● **What the exercise asks**
Starting at the line below that contains "Close-up of E9R, laid" and ending at the line that contains "## Mutant 7: A23E, R52L", retype each line exactly as it stands, but omit the pictures.

● **Materials provided**
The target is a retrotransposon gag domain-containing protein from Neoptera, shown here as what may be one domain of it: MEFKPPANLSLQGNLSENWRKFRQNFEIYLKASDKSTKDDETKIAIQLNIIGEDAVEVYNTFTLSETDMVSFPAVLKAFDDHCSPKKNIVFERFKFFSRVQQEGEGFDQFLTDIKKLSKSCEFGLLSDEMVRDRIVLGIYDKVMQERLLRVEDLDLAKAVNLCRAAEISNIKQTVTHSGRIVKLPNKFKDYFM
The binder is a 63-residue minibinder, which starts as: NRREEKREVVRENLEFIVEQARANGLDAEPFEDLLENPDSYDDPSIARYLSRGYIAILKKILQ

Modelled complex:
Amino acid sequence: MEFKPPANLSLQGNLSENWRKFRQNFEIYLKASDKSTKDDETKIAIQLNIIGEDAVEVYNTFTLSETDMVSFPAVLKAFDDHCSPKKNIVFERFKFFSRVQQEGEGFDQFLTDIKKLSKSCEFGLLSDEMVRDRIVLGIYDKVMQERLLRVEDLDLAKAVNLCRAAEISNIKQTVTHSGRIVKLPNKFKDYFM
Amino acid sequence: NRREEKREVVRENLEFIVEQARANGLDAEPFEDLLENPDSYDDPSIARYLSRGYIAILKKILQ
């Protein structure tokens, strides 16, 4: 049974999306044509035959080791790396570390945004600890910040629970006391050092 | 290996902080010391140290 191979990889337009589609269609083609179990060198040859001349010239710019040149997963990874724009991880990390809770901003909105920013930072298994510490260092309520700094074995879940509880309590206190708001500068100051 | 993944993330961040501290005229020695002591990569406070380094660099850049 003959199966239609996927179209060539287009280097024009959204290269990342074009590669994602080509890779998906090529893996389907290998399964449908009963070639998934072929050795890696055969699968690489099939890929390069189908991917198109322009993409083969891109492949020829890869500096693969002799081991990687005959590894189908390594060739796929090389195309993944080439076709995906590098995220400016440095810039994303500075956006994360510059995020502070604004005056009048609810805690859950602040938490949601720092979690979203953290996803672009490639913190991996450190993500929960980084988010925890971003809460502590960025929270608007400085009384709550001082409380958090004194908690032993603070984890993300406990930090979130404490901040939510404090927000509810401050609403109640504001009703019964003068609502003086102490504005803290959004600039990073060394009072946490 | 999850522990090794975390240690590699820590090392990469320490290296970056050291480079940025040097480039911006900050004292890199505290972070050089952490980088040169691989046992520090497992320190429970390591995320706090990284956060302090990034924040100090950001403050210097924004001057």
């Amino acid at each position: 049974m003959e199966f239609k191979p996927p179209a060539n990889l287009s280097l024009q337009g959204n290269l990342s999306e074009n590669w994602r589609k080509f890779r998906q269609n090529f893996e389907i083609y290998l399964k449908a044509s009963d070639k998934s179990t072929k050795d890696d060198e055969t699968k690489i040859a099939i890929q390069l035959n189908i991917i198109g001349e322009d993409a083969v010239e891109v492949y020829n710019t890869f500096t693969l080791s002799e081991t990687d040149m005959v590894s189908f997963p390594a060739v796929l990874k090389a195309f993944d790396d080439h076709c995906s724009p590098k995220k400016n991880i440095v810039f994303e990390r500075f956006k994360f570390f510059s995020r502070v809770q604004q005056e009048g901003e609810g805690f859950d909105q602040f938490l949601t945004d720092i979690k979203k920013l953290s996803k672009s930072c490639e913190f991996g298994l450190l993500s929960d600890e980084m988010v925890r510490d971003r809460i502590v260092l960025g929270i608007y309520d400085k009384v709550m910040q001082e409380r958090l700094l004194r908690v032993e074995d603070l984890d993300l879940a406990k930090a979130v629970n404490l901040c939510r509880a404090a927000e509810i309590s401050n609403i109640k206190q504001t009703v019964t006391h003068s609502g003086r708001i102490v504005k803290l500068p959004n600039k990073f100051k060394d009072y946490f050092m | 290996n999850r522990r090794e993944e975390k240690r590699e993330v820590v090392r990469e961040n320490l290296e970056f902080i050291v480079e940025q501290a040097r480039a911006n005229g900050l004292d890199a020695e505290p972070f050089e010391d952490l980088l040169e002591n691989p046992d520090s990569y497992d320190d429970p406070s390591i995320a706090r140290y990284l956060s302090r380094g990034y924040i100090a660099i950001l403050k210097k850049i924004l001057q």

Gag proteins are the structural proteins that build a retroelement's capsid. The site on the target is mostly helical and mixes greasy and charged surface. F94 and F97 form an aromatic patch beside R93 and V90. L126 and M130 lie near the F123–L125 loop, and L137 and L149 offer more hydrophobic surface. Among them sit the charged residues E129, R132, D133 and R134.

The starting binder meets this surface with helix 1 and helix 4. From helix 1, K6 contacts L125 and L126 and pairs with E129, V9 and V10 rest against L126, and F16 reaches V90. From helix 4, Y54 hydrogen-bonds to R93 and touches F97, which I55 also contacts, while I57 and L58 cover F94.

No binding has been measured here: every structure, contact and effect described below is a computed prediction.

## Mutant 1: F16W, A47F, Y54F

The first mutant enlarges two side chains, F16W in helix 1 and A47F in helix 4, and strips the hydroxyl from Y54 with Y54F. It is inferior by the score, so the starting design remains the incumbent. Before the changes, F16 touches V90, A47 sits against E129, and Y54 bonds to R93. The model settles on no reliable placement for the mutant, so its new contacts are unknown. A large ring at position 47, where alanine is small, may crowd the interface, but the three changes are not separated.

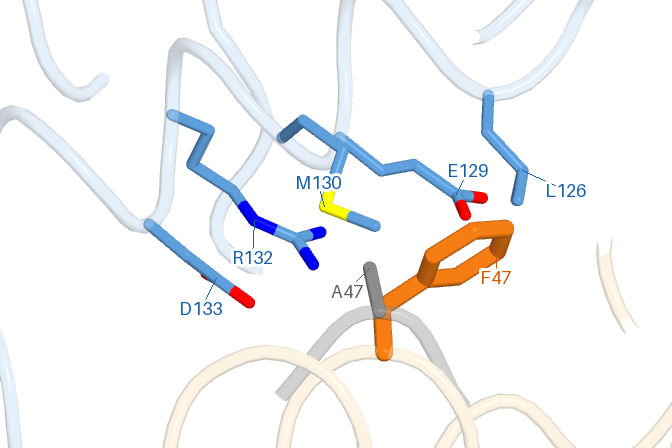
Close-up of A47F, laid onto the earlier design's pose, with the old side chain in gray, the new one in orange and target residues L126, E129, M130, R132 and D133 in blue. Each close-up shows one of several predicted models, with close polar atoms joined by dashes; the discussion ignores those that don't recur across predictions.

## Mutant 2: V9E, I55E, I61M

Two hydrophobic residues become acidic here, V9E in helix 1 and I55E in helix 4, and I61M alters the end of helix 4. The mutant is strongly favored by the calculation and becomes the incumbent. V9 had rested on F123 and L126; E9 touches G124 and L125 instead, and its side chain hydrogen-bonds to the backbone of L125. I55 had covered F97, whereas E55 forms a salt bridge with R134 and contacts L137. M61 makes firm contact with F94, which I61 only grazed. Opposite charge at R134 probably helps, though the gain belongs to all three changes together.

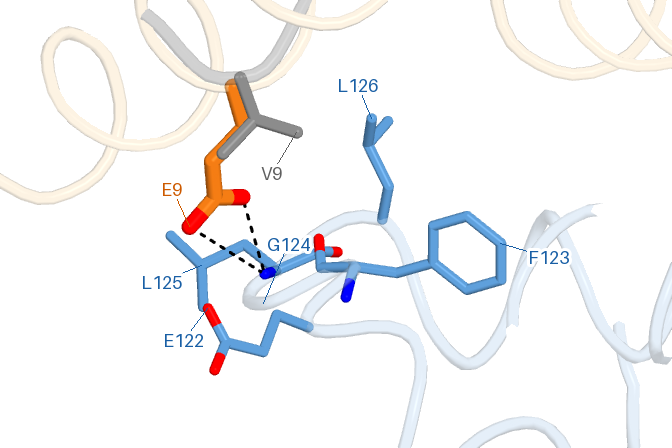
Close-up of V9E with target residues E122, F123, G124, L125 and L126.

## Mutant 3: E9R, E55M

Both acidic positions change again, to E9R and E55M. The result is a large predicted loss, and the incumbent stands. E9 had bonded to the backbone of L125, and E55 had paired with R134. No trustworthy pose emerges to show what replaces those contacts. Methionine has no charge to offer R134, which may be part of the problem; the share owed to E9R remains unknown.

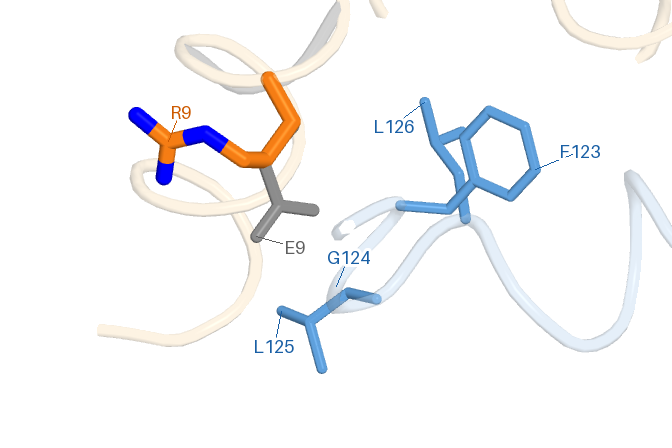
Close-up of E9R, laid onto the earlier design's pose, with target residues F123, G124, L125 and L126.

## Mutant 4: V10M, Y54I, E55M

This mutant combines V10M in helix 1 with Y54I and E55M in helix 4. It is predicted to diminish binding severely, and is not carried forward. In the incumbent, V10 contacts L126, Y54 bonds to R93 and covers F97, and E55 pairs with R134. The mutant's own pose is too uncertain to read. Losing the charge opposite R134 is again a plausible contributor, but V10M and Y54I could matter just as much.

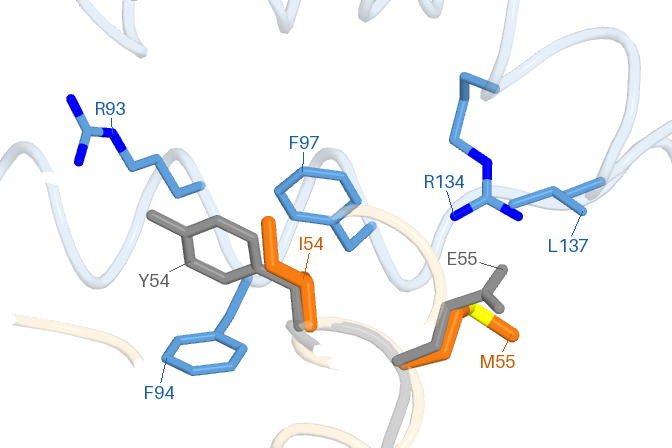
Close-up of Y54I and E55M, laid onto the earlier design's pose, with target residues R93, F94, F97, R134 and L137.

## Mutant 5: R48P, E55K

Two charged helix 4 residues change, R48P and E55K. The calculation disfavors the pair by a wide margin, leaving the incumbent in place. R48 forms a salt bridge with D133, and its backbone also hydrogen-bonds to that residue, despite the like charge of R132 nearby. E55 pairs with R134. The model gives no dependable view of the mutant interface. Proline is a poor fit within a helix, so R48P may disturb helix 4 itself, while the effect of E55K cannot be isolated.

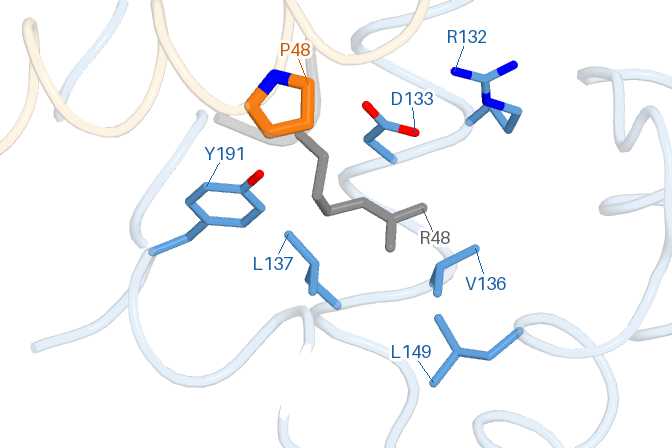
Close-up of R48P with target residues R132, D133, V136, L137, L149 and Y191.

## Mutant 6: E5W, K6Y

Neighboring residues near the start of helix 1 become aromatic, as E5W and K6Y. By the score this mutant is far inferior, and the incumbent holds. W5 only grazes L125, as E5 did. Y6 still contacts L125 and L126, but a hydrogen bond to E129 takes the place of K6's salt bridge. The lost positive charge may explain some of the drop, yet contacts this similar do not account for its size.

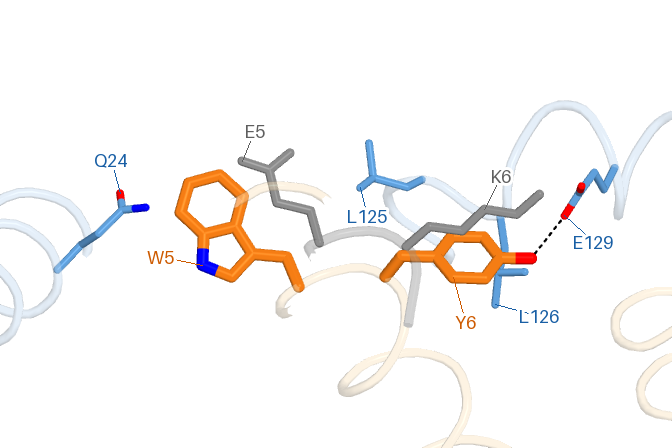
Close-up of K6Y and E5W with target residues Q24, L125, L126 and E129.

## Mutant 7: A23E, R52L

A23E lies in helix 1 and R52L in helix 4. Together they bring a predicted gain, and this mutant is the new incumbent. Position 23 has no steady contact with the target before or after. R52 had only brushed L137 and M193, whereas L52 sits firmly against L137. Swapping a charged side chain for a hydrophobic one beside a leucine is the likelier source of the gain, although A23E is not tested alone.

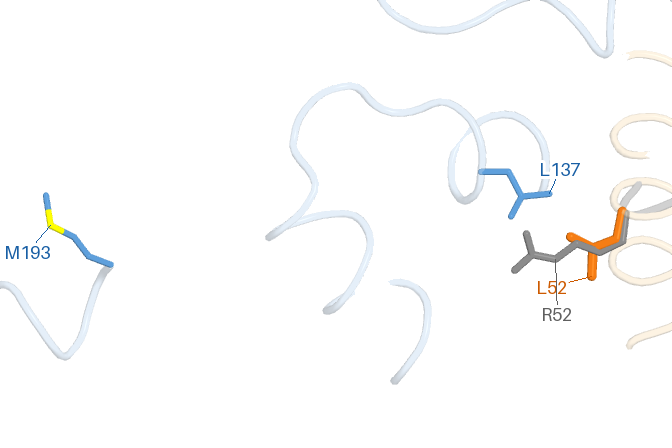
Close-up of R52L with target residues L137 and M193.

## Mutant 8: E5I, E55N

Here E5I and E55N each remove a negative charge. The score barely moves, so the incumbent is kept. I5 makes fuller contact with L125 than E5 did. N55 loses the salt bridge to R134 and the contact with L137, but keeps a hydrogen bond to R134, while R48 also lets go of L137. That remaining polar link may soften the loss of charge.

● **Answer box**
Close-up of E9R, laid onto the earlier design's pose, with target residues F123, G124, L125 and L126.

## Mutant 4: V10M, Y54I, E55M

This mutant combines V10M in helix 1 with Y54I and E55M in helix 4. It is predicted to diminish binding severely, and is not carried forward. In the incumbent, V10 contacts L126, Y54 bonds to R93 and covers F97, and E55 pairs with R134. The mutant's own pose is too uncertain to read. Losing the charge opposite R134 is again a plausible contributor, but V10M and Y54I could matter just as much.

Close-up of Y54I and E55M, laid onto the earlier design's pose, with target residues R93, F94, F97, R134 and L137.

## Mutant 5: R48P, E55K

Two charged helix 4 residues change, R48P and E55K. The calculation disfavors the pair by a wide margin, leaving the incumbent in place. R48 forms a salt bridge with D133, and its backbone also hydrogen-bonds to that residue, despite the like charge of R132 nearby. E55 pairs with R134. The model gives no dependable view of the mutant interface. Proline is a poor fit within a helix, so R48P may disturb helix 4 itself, while the effect of E55K cannot be isolated.

Close-up of R48P with target residues R132, D133, V136, L137, L149 and Y191.

## Mutant 6: E5W, K6Y

Neighboring residues near the start of helix 1 become aromatic, as E5W and K6Y. By the score this mutant is far inferior, and the incumbent holds. W5 only grazes L125, as E5 did. Y6 still contacts L125 and L126, but a hydrogen bond to E129 takes the place of K6's salt bridge. The lost positive charge may explain some of the drop, yet contacts this similar do not account for its size.

Close-up of K6Y and E5W with target residues Q24, L125, L126 and E129.

## Mutant 7: A23E, R52L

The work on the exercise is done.